Collected data:
BEGIN
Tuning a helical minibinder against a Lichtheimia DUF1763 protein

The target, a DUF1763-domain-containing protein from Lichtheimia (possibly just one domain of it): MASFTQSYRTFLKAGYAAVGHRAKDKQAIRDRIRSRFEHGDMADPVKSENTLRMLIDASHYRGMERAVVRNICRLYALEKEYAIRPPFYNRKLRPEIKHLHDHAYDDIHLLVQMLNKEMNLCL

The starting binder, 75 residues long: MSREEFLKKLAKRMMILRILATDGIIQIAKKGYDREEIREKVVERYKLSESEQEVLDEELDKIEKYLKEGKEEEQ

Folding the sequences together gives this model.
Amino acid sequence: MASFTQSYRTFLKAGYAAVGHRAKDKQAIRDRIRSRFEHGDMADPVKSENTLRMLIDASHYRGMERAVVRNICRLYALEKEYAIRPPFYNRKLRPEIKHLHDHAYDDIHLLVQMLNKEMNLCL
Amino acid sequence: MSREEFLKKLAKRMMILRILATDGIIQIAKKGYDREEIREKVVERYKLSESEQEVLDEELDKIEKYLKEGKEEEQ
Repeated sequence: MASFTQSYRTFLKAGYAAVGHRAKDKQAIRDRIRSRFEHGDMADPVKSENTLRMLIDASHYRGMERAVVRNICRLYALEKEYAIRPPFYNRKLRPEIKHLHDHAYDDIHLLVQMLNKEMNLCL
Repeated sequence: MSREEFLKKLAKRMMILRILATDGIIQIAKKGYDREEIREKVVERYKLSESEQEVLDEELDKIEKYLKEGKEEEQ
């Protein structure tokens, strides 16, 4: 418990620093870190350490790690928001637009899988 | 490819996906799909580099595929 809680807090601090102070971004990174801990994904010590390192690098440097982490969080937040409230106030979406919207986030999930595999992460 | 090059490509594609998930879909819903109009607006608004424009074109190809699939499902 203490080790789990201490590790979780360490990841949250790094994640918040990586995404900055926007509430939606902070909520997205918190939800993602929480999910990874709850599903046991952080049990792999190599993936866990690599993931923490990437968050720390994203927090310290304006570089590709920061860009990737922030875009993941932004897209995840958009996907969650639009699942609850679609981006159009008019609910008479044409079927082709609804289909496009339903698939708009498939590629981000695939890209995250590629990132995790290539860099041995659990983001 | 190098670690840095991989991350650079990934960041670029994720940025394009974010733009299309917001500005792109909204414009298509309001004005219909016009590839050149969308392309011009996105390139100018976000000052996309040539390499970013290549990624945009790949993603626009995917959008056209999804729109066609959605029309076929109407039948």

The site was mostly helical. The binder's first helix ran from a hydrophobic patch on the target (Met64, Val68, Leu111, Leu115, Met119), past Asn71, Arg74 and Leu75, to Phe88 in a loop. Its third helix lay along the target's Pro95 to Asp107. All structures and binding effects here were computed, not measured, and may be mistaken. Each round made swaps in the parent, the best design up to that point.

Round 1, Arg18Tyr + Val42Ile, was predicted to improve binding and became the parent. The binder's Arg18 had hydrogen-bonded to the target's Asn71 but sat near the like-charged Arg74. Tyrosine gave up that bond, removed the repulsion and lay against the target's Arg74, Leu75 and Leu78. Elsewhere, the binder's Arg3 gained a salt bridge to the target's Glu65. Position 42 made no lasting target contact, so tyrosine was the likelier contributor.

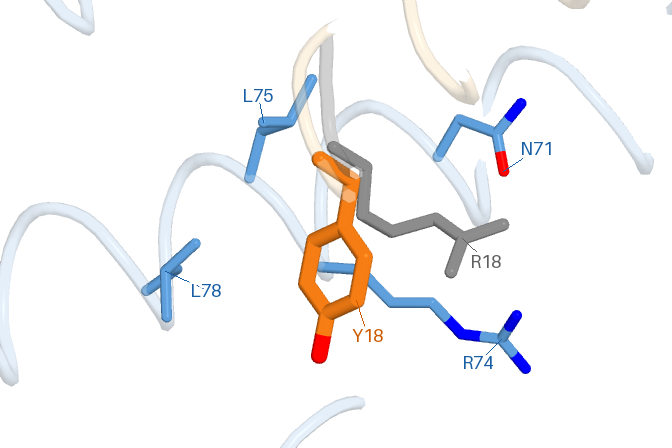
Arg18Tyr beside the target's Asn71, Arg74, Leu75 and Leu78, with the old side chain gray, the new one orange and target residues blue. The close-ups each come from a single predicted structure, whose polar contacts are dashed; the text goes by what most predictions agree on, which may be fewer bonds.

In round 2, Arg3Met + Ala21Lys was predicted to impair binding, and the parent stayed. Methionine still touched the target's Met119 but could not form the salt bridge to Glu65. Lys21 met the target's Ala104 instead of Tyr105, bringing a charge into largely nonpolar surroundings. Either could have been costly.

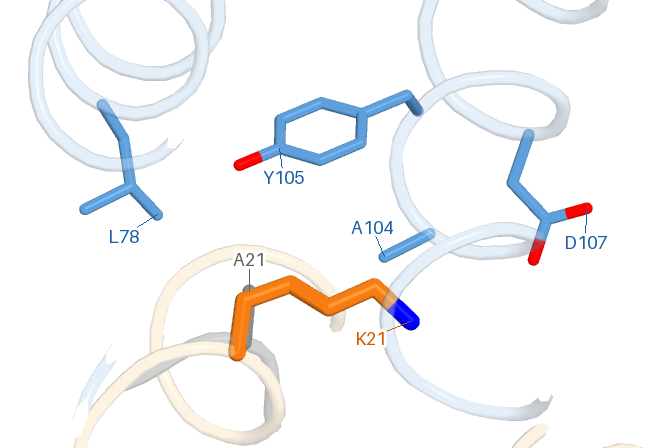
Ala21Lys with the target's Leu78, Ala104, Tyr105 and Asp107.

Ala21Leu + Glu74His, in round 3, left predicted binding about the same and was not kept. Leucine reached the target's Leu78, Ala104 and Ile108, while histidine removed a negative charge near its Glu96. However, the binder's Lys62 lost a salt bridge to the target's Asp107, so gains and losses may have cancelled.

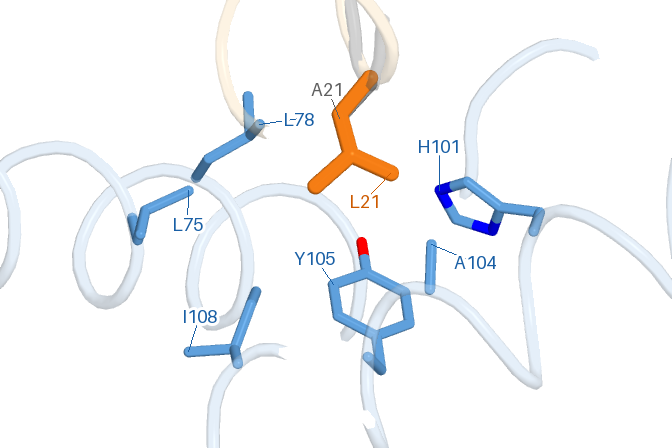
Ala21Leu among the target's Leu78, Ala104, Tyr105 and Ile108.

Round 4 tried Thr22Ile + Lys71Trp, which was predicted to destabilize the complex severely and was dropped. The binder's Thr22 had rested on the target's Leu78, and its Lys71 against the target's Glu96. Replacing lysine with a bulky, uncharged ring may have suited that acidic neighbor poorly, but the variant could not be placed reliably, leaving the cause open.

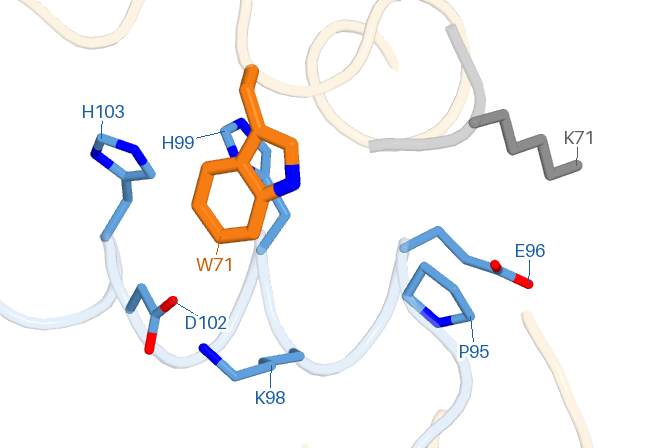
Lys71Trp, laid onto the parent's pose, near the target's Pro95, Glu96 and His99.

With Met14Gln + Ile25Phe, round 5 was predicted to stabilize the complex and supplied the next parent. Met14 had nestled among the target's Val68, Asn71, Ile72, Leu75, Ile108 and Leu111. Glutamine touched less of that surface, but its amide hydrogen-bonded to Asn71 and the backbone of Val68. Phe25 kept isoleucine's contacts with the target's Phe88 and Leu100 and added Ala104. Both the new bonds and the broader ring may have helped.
END
Task objective | Count the lines in the records that contain the word "residues", and give only that number.

The answer | 2